### PROBLEM DETAILS:
Reproduce every record below exactly as written, leaving out any pictures.

### Extracted data entries:
- Opening Delimiter -

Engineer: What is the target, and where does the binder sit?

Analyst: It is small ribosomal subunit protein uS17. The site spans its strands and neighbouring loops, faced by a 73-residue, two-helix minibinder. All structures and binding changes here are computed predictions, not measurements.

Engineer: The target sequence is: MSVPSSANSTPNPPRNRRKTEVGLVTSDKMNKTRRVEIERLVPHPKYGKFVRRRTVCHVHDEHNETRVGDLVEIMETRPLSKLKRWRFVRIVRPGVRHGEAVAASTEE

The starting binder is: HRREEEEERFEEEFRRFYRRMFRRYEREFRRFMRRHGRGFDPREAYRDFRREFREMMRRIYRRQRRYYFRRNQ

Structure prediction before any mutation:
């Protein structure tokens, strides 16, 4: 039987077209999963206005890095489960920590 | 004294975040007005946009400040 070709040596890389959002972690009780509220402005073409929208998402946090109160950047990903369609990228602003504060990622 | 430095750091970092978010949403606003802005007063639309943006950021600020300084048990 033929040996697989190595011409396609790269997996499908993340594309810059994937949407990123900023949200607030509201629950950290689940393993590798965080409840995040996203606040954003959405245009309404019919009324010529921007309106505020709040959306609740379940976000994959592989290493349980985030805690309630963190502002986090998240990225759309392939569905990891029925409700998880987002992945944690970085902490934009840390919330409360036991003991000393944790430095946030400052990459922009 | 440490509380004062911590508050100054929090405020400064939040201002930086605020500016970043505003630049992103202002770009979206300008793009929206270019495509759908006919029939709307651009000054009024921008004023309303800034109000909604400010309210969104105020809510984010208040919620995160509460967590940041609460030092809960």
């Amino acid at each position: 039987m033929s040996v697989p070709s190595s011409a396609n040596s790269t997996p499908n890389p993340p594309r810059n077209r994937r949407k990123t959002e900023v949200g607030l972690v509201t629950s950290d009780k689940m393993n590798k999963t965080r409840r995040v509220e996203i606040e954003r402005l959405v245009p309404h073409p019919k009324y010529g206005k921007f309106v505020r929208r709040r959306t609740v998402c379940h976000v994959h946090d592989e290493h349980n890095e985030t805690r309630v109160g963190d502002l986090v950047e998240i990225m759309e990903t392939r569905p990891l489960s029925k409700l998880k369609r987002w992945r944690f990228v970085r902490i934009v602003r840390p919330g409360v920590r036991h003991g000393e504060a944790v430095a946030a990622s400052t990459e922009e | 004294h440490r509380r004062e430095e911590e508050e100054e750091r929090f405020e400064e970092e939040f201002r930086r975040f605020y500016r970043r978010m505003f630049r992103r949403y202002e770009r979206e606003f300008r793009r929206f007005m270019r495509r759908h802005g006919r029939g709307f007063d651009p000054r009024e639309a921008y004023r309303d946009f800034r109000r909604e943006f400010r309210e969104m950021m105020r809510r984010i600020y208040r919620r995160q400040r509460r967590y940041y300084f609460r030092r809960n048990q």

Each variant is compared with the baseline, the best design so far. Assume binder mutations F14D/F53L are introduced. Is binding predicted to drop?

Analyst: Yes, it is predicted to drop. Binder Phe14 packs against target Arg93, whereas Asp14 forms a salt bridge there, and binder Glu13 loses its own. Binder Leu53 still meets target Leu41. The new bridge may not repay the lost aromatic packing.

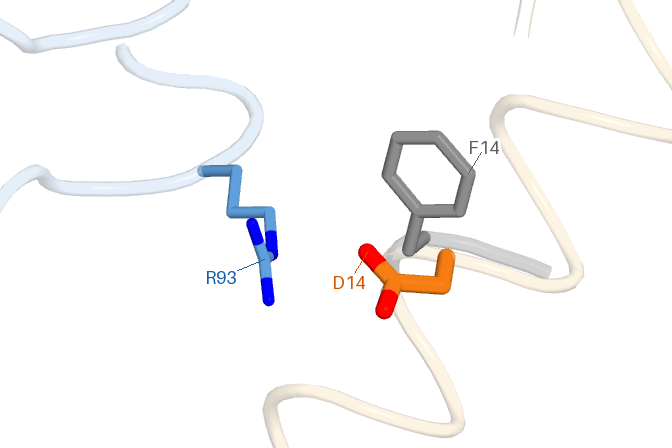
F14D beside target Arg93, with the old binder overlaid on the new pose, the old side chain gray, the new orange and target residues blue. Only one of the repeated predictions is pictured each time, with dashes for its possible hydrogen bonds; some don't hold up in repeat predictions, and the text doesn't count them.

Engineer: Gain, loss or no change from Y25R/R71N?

- Closing Delimiter -

### OUTPUT FOR THIS EXERCISE:
Engineer: What is the target, and where does the binder sit?

Analyst: It is small ribosomal subunit protein uS17. The site spans its strands and neighbouring loops, faced by a 73-residue, two-helix minibinder. All structures and binding changes here are computed predictions, not measurements.

Engineer: The target sequence is: MSVPSSANSTPNPPRNRRKTEVGLVTSDKMNKTRRVEIERLVPHPKYGKFVRRRTVCHVHDEHNETRVGDLVEIMETRPLSKLKRWRFVRIVRPGVRHGEAVAASTEE

The starting binder is: HRREEEEERFEEEFRRFYRRMFRRYEREFRRFMRRHGRGFDPREAYRDFRREFREMMRRIYRRQRRYYFRRNQ

Structure prediction before any mutation:
């Protein structure tokens, strides 16, 4: 039987077209999963206005890095489960920590 | 004294975040007005946009400040 070709040596890389959002972690009780509220402005073409929208998402946090109160950047990903369609990228602003504060990622 | 430095750091970092978010949403606003802005007063639309943006950021600020300084048990 033929040996697989190595011409396609790269997996499908993340594309810059994937949407990123900023949200607030509201629950950290689940393993590798965080409840995040996203606040954003959405245009309404019919009324010529921007309106505020709040959306609740379940976000994959592989290493349980985030805690309630963190502002986090998240990225759309392939569905990891029925409700998880987002992945944690970085902490934009840390919330409360036991003991000393944790430095946030400052990459922009 | 440490509380004062911590508050100054929090405020400064939040201002930086605020500016970043505003630049992103202002770009979206300008793009929206270019495509759908006919029939709307651009000054009024921008004023309303800034109000909604400010309210969104105020809510984010208040919620995160509460967590940041609460030092809960």
């Amino acid at each position: 039987m033929s040996v697989p070709s190595s011409a396609n040596s790269t997996p499908n890389p993340p594309r810059n077209r994937r949407k990123t959002e900023v949200g607030l972690v509201t629950s950290d009780k689940m393993n590798k999963t965080r409840r995040v509220e996203i606040e954003r402005l959405v245009p309404h073409p019919k009324y010529g206005k921007f309106v505020r929208r709040r959306t609740v998402c379940h976000v994959h946090d592989e290493h349980n890095e985030t805690r309630v109160g963190d502002l986090v950047e998240i990225m759309e990903t392939r569905p990891l489960s029925k409700l998880k369609r987002w992945r944690f990228v970085r902490i934009v602003r840390p919330g409360v920590r036991h003991g000393e504060a944790v430095a946030a990622s400052t990459e922009e | 004294h440490r509380r004062e430095e911590e508050e100054e750091r929090f405020e400064e970092e939040f201002r930086r975040f605020y500016r970043r978010m505003f630049r992103r949403y202002e770009r979206e606003f300008r793009r929206f007005m270019r495509r759908h802005g006919r029939g709307f007063d651009p000054r009024e639309a921008y004023r309303d946009f800034r109000r909604e943006f400010r309210e969104m950021m105020r809510r984010i600020y208040r919620r995160q400040r509460r967590y940041y300084f609460r030092r809960n048990q």

Each variant is compared with the baseline, the best design so far. Assume binder mutations F14D/F53L are introduced. Is binding predicted to drop?

Analyst: Yes, it is predicted to drop. Binder Phe14 packs against target Arg93, whereas Asp14 forms a salt bridge there, and binder Glu13 loses its own. Binder Leu53 still meets target Leu41. The new bridge may not repay the lost aromatic packing.

F14D beside target Arg93, with the old binder overlaid on the new pose, the old side chain gray, the new orange and target residues blue. Only one of the repeated predictions is pictured each time, with dashes for its possible hydrogen bonds; some don't hold up in repeat predictions, and the text doesn't count them.

Engineer: Gain, loss or no change from Y25R/R71N?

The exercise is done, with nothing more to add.